* [Information shown]
================================
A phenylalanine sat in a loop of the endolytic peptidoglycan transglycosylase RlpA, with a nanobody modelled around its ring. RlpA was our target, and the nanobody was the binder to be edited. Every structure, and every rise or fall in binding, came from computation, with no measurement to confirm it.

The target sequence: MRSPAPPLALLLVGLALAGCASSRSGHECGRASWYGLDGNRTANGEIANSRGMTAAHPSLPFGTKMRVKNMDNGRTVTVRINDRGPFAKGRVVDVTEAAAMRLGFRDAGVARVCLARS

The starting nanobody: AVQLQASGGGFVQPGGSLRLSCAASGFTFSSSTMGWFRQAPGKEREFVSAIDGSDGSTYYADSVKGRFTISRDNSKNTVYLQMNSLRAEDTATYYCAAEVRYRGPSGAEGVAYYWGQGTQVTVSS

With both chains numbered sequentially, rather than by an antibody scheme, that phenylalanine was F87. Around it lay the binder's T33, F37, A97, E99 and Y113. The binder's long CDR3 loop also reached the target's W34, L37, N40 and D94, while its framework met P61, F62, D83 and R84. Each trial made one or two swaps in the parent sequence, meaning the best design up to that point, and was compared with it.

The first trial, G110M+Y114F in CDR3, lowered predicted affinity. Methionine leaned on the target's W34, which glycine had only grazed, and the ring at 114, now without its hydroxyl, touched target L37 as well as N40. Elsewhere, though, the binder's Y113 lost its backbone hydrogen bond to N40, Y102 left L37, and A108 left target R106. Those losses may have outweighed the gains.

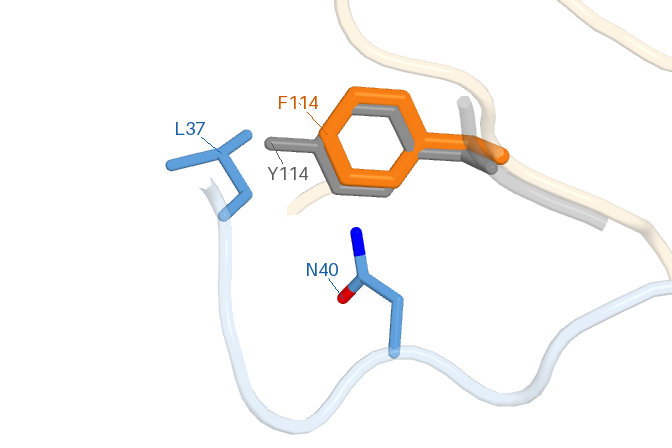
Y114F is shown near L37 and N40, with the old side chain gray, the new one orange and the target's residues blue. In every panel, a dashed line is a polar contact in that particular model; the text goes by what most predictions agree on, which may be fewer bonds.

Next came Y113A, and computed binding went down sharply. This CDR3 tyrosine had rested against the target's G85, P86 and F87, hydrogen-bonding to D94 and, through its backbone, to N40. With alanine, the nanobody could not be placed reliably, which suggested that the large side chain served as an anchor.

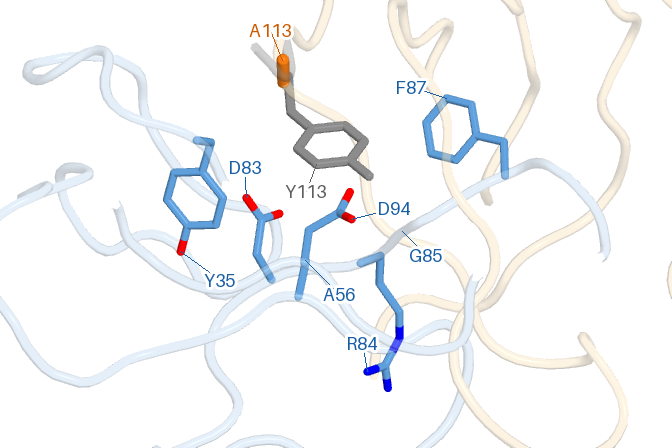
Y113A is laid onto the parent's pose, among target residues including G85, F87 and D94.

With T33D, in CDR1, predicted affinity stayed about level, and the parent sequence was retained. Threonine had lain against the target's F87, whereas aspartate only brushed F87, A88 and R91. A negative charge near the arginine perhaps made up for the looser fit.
================================
* [Work instruction]
The required answer is the lines from the one that contains "Next came Y113A, and" through the last line of the records, restated word for word, with every picture dropped.

* [Answer space]
Next came Y113A, and computed binding went down sharply. This CDR3 tyrosine had rested against the target's G85, P86 and F87, hydrogen-bonding to D94 and, through its backbone, to N40. With alanine, the nanobody could not be placed reliably, which suggested that the large side chain served as an anchor.

Y113A is laid onto the parent's pose, among target residues including G85, F87 and D94.

With T33D, in CDR1, predicted affinity stayed about level, and the parent sequence was retained. Threonine had lain against the target's F87, whereas aspartate only brushed F87, A88 and R91. A negative charge near the arginine perhaps made up for the looser fit.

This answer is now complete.